Orkut has been sparking debates over freedom of expression elsewhere. The United Arab Emirates blocked the site this summer after concerns that a community called "Dubai Sex" was promoting immorality. In India, members of the Army of Shiva, a political party, responded to criticisms of it on the site by attacking cyber-cafes and demanding that Orkut be banned as a "threat to national security."
But Brazilians are sensitive to the idea that Americans dominate the Internet. In 2005, for instance, Brazil joined China in a bid to wrest control from the U.S. of the Internet's domain-name system -- the management of suffixes like .com and .net that help route Internet traffic.
Google took other steps that angered local officials. The company gave responsibility for handling its Brazilian legal crisis to an outside lawyer, Durval de Noronha Goyos Jr., head of one of Brazil's largest law firms. Mr. Noronha criticized the prosecutor, Mr. Suiama, for presenting "inept" judicial demands to Google's Brazil subsidiary rather than its headquarters in California, where the company wished to handle them. Mr. Suiama, he said, was more interested in "exhibitionism in the media" than in solving problems.
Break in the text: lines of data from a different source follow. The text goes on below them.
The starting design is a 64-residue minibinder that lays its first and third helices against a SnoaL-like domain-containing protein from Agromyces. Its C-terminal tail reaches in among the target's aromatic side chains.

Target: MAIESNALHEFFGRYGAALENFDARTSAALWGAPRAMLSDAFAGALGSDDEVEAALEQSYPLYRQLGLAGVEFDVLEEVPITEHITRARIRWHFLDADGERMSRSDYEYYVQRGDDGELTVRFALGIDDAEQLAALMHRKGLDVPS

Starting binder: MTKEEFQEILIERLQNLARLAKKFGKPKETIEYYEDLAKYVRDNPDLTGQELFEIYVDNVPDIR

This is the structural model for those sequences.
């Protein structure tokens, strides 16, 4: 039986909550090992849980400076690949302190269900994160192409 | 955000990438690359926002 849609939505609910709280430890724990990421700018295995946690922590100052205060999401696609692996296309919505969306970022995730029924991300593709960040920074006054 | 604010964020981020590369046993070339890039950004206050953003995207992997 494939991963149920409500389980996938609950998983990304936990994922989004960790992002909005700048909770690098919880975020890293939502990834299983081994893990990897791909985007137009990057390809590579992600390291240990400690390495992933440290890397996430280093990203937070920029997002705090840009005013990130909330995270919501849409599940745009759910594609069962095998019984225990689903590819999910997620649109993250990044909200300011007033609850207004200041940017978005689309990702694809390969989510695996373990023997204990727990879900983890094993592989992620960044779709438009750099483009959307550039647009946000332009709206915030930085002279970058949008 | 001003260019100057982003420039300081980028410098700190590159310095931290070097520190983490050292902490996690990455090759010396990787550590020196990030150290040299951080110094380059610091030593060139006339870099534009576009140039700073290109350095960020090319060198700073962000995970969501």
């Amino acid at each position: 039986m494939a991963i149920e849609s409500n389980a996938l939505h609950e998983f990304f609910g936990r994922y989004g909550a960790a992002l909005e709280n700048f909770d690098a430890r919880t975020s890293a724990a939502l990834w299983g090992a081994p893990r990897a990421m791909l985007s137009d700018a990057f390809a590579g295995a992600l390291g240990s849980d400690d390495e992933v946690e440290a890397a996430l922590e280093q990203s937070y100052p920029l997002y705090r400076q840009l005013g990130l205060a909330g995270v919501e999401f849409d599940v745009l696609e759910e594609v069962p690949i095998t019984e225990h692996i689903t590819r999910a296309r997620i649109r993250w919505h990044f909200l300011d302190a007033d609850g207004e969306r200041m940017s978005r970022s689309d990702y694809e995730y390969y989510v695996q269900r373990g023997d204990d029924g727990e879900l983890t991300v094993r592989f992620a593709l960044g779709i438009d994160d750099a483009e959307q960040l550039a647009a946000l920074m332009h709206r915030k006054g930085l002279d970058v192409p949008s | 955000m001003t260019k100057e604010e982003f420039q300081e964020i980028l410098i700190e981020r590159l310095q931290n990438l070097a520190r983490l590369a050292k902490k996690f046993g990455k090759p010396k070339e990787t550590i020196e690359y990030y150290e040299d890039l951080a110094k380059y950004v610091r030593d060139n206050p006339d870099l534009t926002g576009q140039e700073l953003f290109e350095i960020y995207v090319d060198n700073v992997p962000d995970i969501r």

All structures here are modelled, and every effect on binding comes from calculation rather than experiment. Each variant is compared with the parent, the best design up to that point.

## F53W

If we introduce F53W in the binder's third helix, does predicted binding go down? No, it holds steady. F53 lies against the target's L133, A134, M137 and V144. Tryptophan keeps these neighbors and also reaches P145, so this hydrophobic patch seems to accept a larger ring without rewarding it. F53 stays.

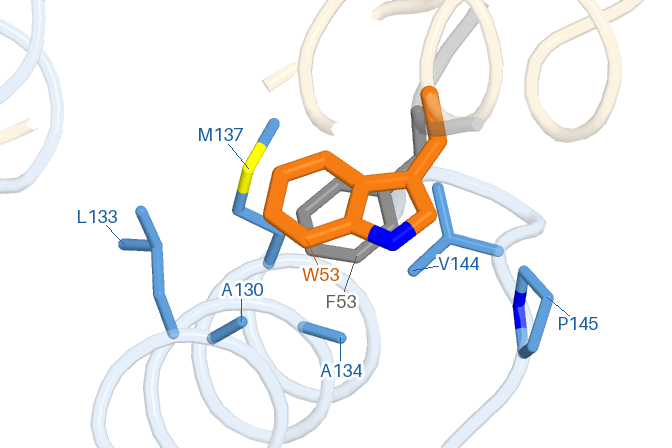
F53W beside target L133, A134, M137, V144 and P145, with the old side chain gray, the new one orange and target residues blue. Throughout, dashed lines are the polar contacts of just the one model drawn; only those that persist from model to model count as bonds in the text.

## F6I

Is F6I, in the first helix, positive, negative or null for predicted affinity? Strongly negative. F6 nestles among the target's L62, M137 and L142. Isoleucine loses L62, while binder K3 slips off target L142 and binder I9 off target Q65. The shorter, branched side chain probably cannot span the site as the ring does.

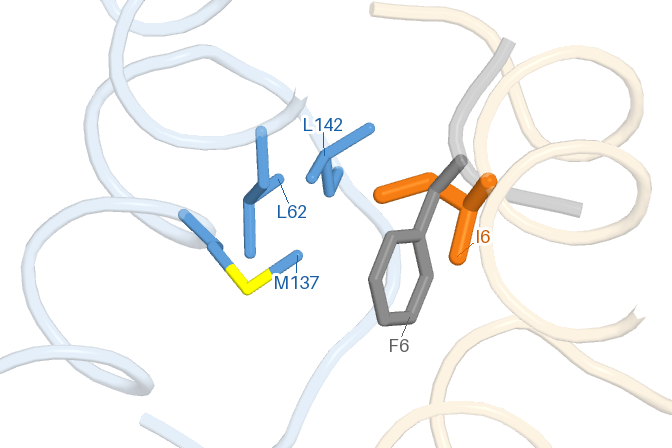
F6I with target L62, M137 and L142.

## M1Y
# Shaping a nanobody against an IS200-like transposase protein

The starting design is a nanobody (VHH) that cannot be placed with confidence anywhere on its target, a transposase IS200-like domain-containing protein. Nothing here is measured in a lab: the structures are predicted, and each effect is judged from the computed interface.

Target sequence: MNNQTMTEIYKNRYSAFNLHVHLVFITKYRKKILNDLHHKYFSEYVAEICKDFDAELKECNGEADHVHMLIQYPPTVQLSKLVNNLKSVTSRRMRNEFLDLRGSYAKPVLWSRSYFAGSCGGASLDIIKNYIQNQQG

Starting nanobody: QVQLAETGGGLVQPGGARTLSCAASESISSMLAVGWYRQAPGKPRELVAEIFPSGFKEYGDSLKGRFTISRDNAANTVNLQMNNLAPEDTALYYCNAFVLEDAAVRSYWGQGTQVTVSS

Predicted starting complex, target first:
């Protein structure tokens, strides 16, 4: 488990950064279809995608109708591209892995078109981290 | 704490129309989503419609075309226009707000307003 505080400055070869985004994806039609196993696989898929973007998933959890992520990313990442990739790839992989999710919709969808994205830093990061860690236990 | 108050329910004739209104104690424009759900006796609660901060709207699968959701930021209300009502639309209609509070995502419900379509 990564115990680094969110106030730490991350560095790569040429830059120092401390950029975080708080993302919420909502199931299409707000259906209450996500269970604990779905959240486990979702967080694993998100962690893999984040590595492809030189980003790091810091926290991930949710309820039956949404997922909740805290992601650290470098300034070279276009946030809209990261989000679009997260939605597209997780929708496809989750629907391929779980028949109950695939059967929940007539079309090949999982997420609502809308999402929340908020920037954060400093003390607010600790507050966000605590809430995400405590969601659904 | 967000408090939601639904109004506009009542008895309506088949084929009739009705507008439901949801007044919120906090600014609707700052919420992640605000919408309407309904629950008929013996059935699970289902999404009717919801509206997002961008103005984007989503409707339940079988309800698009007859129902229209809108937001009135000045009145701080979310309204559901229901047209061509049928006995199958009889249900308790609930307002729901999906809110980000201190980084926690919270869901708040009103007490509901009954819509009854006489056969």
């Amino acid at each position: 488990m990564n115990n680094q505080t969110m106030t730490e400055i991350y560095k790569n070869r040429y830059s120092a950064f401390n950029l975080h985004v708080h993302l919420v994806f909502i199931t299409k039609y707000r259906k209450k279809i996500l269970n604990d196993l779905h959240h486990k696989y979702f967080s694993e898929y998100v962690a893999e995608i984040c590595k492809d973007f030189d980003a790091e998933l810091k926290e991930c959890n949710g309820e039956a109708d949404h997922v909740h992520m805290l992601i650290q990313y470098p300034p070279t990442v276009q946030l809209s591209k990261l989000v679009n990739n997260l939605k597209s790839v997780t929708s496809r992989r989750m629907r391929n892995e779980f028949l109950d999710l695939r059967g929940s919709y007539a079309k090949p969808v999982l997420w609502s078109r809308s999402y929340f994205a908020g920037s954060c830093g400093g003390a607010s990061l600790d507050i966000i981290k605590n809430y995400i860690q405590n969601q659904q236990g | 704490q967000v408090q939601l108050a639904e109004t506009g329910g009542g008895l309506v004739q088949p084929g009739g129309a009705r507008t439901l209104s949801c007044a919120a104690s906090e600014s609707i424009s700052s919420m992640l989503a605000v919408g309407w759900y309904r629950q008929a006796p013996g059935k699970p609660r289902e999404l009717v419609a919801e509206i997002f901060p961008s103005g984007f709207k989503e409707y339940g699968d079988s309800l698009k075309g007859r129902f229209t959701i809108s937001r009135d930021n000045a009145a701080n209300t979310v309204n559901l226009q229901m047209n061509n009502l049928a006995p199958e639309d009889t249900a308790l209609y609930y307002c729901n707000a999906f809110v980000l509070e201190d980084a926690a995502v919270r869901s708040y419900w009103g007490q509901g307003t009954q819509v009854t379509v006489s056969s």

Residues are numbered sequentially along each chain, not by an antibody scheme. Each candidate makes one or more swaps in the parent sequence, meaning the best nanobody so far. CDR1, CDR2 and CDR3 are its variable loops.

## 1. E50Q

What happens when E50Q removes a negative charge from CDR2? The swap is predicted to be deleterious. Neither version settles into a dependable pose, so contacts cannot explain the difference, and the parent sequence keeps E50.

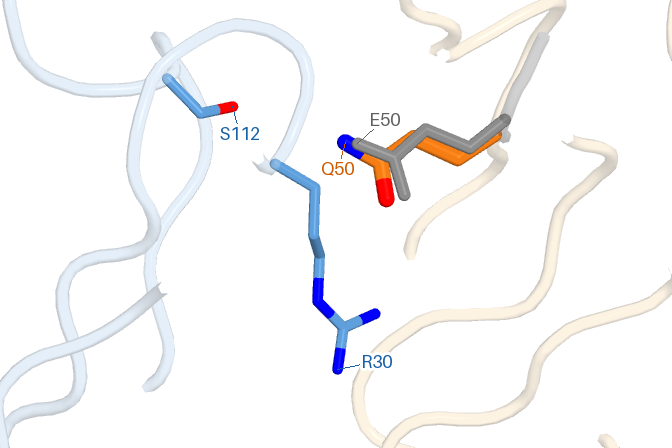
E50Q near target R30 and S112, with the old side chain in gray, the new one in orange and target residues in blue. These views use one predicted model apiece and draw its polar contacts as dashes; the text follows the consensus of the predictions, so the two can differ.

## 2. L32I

The approach backfired. In August of 2006, Mr. Suiama requested a police investigation of Mr. Hohagen for disobeying judicial orders and filed a lawsuit threatening Google with heavy fines unless it complied with his requests. That case is scheduled to go to an arbitration hearing next month. "If they want to do business in Brazil, they must obey the laws here," Mr. Suiama says.
By early this year, Mr. Hohagen says Google was already looking to shift strategies. It sent Orkut's creator, Mr. Büyükkökten, on a three-week tour through Brazil where he was mobbed by fans for autographs. During the tour Google announced that a test of Orkut advertising, which had started in India and the U.S. last year, would be extended to Brazil.
But the test provided additional ammunition for Mr. Tavares's 12-person team at SaferNet. Trawling through Orkut's communities, Mr. Tavares noticed that Google's automated ad system couldn't tell the difference between a page dedicated to pedophilia and one with ordinary content.
On Aug. 17, Mr. Tavares sent an 18-page complaint to Brazil's advertising watchdog, known as CONAR, documenting cases of embarrassing juxtapositions: advertisements for Diageo's Johnnie Walker whiskey next to pornographic images; a pet store pitch on a community dedicated to stabbing animals with knives. In the report, Mr. Tavares alleged that Google's "flagrant illegalities" had resulted in ads appearing next to "barbaric" content.
After CONAR opened an investigation a few days later, Google immediately suspended advertising world-wide on Orkut. The company described the ads as part of a test marketing program involving only 1% of Orkut pages. Given Orkut's heavy usage, however, the ads could have been viewed by users hundreds of millions of times a month.
Google has since moved swiftly to address critics' concerns in Brazil. In a news conference last month in São Paulo, Mr. Hohagen announced a shift in strategy: Google Brazil would begin accepting police and judicial requests, although, he said, the company's U.S. parent would still respond to them. And the company offered to outfit nonprofits, including SaferNet, with special accounts so their complaints about content would receive top priority.
In late September, Mr. Hohagen called Mr. Tavares and the pair sat down for a five-hour meeting. They discussed steps the company could take to improve Orkut. "It was obvious that they could only commercialize Orkut after they proved to everyone they had solved the problem," Mr. Tavares says.
--Vauhini Vara contributed to this article.